In 1993 Cratty joined the faculty of the Laban Dance Centre in London where he also directed the Transitions Dance Company.

Cratty died, at the age of 47, of liver cancer at his home in London on September 9, 1998.

Since his death, each year the Ohio University School of Dance presents the Bill Cratty Award, a scholarship in Cratty's honor, to a male undergraduate dance major.

==Choreographic and performance style==
Cratty's work was considered traditional, mainstream, modern dance by critics and was unique in the 1980s when postmodern, minimal, abstract dance was becoming popular. Cratty frequently voiced his desire to make dances that entertained. His choreography was praised for its sense of humor, narrative, and humanity. Cratty noted in interviews that even as a child he loved the movies of Fred Astaire and Gene Kelly and often his works were seen as a hybrid of concert dance and musical theatre, combining elements of both with mime and comedy. Dance Magazine noted "the simultaneous effect of a postmodern contemporary outlook coupled with an old-fashioned modern dance sensibility" in his works. As a performer, Cratty was called "pure and concentrated," and "a sensuous and virile dancer" who possessed "extraordinary stage presence" by Anna Kisselgoff of the New York Times.

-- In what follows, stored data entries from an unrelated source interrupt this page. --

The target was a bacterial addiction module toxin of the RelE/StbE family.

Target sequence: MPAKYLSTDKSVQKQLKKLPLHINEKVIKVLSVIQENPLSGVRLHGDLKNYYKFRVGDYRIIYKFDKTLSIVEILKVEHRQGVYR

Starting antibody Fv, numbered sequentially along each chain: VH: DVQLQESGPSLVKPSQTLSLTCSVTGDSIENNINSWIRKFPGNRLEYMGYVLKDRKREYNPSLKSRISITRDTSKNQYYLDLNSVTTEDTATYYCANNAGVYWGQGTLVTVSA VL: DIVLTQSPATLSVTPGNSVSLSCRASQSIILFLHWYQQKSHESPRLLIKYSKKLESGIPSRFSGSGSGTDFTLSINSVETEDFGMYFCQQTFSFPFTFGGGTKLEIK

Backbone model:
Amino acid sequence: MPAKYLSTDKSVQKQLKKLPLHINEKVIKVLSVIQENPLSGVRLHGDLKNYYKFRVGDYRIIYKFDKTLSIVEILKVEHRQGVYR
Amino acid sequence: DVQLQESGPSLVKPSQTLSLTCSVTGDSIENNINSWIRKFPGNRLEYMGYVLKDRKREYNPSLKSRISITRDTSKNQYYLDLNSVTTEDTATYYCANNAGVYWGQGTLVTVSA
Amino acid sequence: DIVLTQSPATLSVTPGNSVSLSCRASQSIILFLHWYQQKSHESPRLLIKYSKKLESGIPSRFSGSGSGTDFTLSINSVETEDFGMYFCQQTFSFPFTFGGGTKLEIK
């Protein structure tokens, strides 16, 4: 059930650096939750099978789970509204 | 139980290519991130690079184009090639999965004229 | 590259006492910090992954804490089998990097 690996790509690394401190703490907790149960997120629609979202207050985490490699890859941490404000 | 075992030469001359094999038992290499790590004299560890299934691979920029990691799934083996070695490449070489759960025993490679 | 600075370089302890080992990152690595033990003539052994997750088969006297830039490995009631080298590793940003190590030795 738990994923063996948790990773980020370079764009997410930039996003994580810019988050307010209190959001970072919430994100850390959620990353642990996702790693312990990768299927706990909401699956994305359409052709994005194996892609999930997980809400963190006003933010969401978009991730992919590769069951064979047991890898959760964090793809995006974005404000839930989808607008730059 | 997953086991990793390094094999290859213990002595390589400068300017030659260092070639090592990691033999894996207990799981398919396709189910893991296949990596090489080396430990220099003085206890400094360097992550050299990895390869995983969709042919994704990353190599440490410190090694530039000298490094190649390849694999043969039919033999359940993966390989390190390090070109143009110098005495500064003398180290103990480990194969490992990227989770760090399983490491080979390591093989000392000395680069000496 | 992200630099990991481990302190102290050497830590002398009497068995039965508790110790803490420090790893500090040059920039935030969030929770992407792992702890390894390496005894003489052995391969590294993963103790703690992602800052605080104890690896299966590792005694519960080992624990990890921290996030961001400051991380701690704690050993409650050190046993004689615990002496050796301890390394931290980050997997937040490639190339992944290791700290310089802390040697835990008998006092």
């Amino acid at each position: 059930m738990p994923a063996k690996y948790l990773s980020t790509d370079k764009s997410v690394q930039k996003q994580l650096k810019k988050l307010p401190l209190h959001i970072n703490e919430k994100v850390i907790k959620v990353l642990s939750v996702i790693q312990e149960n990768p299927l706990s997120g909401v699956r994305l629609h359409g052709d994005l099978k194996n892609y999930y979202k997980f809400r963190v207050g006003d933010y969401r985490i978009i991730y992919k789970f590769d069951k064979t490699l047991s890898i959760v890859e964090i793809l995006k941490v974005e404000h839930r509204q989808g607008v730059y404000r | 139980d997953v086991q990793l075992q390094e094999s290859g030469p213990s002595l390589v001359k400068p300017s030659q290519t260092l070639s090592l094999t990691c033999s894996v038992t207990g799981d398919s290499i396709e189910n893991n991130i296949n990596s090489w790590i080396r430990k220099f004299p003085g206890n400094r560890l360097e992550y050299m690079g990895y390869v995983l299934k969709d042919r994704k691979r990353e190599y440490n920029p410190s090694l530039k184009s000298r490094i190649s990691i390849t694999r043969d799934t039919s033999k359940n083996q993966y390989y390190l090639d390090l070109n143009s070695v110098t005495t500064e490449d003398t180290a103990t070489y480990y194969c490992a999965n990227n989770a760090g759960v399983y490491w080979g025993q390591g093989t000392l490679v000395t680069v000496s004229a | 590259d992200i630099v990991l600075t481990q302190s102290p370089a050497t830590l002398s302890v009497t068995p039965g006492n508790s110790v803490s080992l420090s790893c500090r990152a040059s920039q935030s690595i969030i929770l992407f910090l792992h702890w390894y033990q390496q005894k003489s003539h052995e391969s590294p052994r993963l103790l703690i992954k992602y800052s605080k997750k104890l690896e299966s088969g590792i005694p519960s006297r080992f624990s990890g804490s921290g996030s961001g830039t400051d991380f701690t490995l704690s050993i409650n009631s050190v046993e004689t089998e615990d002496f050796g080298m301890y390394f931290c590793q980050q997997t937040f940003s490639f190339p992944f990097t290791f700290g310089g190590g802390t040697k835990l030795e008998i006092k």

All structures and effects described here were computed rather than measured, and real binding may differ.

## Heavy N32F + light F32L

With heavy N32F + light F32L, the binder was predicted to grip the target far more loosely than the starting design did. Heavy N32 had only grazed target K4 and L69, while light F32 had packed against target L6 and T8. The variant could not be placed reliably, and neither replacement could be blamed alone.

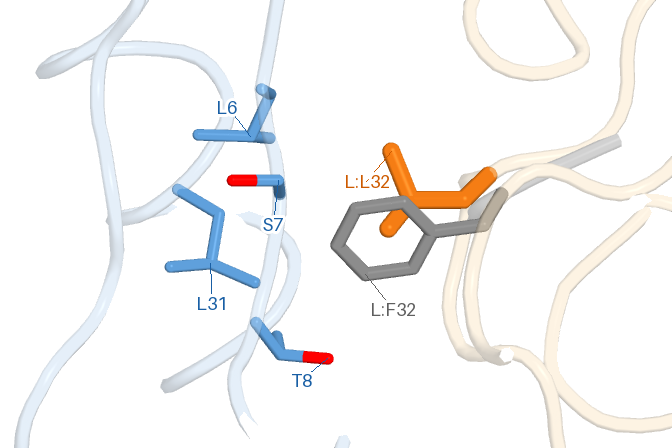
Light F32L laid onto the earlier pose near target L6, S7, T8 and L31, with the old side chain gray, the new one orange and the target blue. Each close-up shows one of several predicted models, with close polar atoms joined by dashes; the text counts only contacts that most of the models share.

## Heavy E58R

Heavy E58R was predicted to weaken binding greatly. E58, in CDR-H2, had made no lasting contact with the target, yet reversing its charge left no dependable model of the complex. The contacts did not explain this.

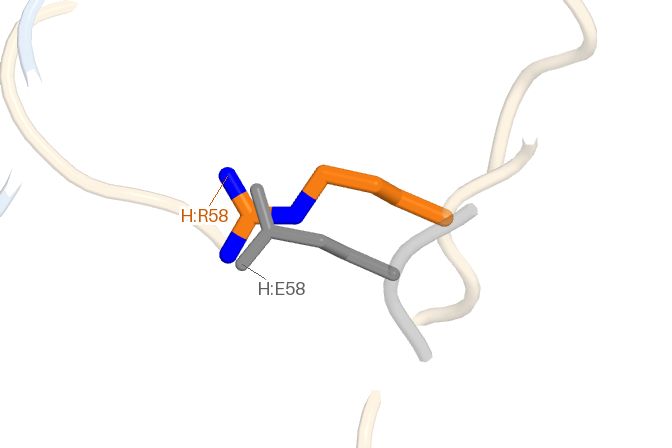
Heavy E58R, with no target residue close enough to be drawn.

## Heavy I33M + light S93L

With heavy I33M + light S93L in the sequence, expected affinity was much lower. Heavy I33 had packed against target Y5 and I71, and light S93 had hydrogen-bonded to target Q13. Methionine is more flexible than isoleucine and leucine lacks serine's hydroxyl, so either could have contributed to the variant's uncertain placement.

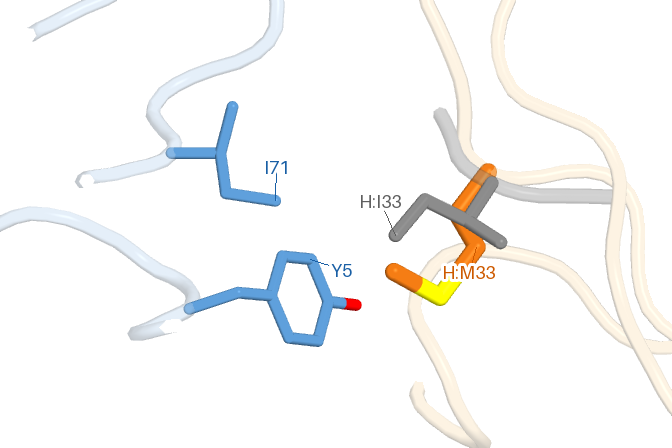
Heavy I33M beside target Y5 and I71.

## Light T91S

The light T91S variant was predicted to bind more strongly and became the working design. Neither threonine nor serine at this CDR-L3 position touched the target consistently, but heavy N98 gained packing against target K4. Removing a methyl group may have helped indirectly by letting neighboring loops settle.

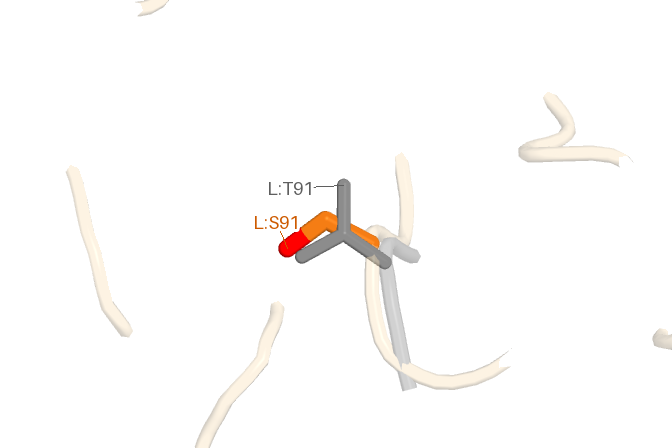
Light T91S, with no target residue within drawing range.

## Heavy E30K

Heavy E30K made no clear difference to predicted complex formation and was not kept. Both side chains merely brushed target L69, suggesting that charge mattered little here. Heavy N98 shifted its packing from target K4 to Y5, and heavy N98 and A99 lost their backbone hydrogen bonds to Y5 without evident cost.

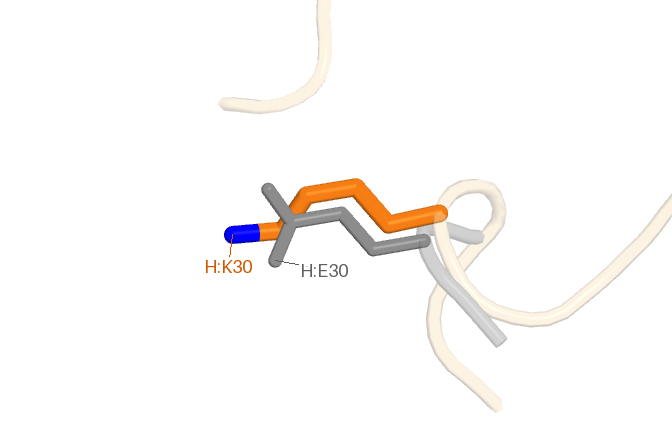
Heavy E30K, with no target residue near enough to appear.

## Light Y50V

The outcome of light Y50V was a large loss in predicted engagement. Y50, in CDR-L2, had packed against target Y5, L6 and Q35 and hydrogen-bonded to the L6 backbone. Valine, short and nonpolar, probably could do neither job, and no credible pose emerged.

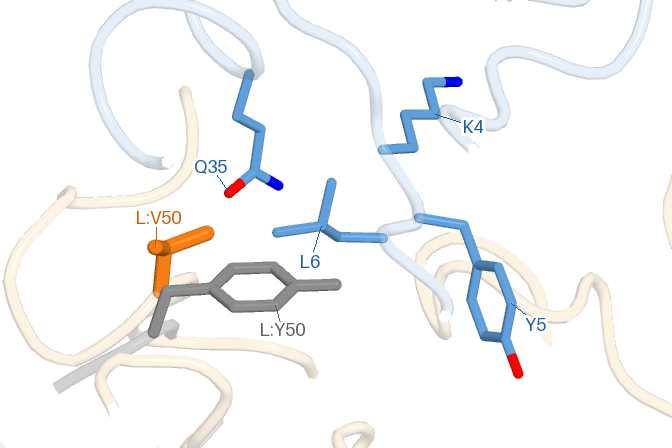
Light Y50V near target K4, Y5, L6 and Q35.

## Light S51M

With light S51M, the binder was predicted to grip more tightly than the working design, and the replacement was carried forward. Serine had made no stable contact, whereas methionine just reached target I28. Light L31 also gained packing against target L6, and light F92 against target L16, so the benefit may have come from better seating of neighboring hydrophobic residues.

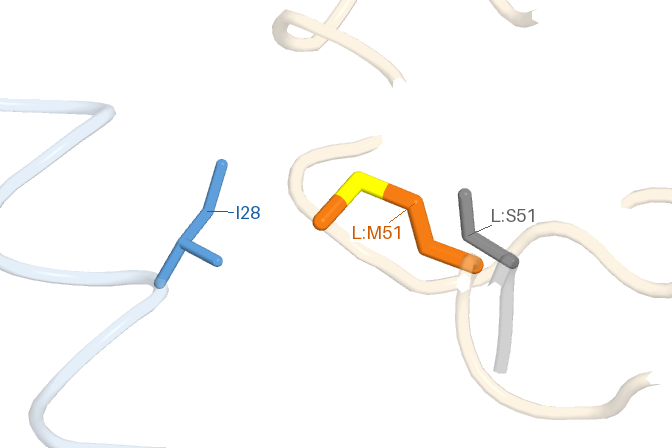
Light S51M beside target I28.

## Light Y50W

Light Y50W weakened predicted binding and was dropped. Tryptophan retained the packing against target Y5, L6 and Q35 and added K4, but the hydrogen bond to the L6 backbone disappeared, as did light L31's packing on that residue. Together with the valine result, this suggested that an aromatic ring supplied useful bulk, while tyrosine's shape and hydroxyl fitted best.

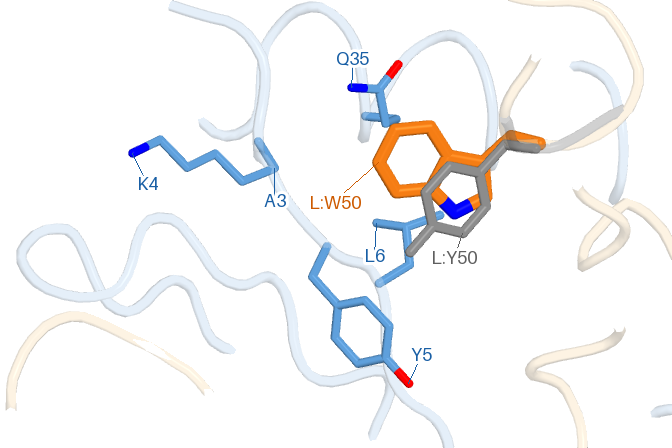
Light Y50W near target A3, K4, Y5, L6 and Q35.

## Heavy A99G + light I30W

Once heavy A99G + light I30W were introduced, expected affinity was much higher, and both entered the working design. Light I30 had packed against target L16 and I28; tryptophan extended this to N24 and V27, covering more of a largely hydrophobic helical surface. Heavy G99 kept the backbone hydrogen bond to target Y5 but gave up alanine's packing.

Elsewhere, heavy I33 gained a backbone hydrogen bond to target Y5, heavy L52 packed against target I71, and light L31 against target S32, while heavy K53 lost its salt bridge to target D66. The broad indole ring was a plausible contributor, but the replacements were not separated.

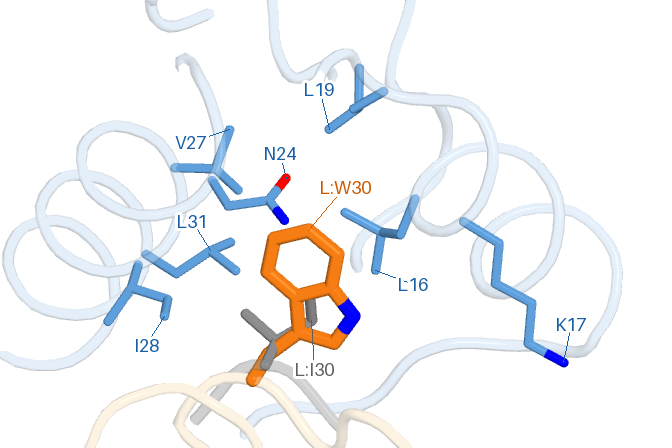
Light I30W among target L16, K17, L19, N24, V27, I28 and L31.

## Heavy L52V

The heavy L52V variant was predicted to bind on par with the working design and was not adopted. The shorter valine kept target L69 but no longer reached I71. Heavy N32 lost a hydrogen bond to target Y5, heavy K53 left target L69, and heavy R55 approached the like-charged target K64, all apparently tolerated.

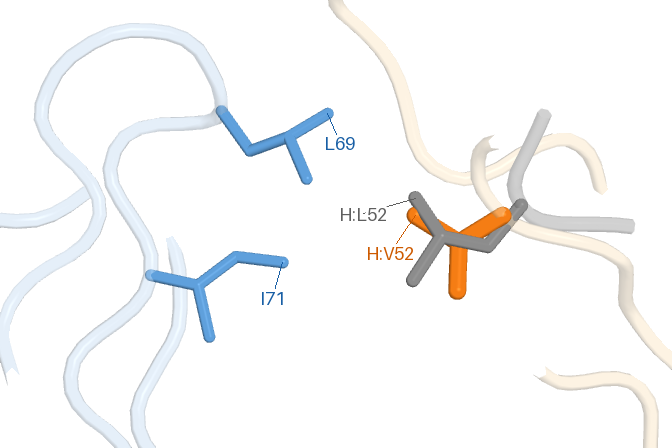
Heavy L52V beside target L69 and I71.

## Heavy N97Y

==Selected choreographic works==

Bill Cratty

- The Kitchen Table (1980) Music: Baby Dodds
- Le Bourgeois Gentilhomme (1982) Music: French popular tunes from the 1950s
- Promenades (1982) Music: Haydn, Glenn Miller, et al.
- Match, Music: Schubert Trout Quintet
- Opus No. 3, Music: Satie, et al.
- Prince of the Air (1984) Music: Stravinsky Octet for Wind Instruments
- Englewood (1984) Music: Pee Wee Russell
- The Beethoven Quintet (1986) Music: Beethoven
- Salome (1986) Music: Galt MacDermot
- Muggsy (1987) Music: Muggsy Spanier
- Going Bananas (1987) Music: Peter Zummo
- Andante Favori (1987) Music: Beethoven
- Down In The Hole (1995)
- Don't Be That Way (1996)
- Rebound (1997)

==Critical acclaim==
- "Mr. Cratty is an authoritative and intelligent dancer with lots of stage presence, qualities his choreography shares. What a rarity it is to see dance today that looks as if it knew where it were going, even when, as was the case here, it is full of surprises."
–Jennifer Dunning, The New York Times, January 19, 1982
- "Cratty's distinctive style is forged from a love of the pure, kinetic drive of dance combined with an enthusiasm for gymnastics. The result is movement that's free-spirited and taut, whimsical and entertaining."
-Deirdre Kelly, The Globe and Mail, January 17, 1985
- "Passionate and responsive dancing with an emotional clarity and a fine edge, he was incredibly alive, even subtle. Completely there."
–Burt Supree, Village Voice, June 25, 1985
- "He has an old-time regard for pure technique that has, among so many of his more fashionable contemporaries, gone out of style".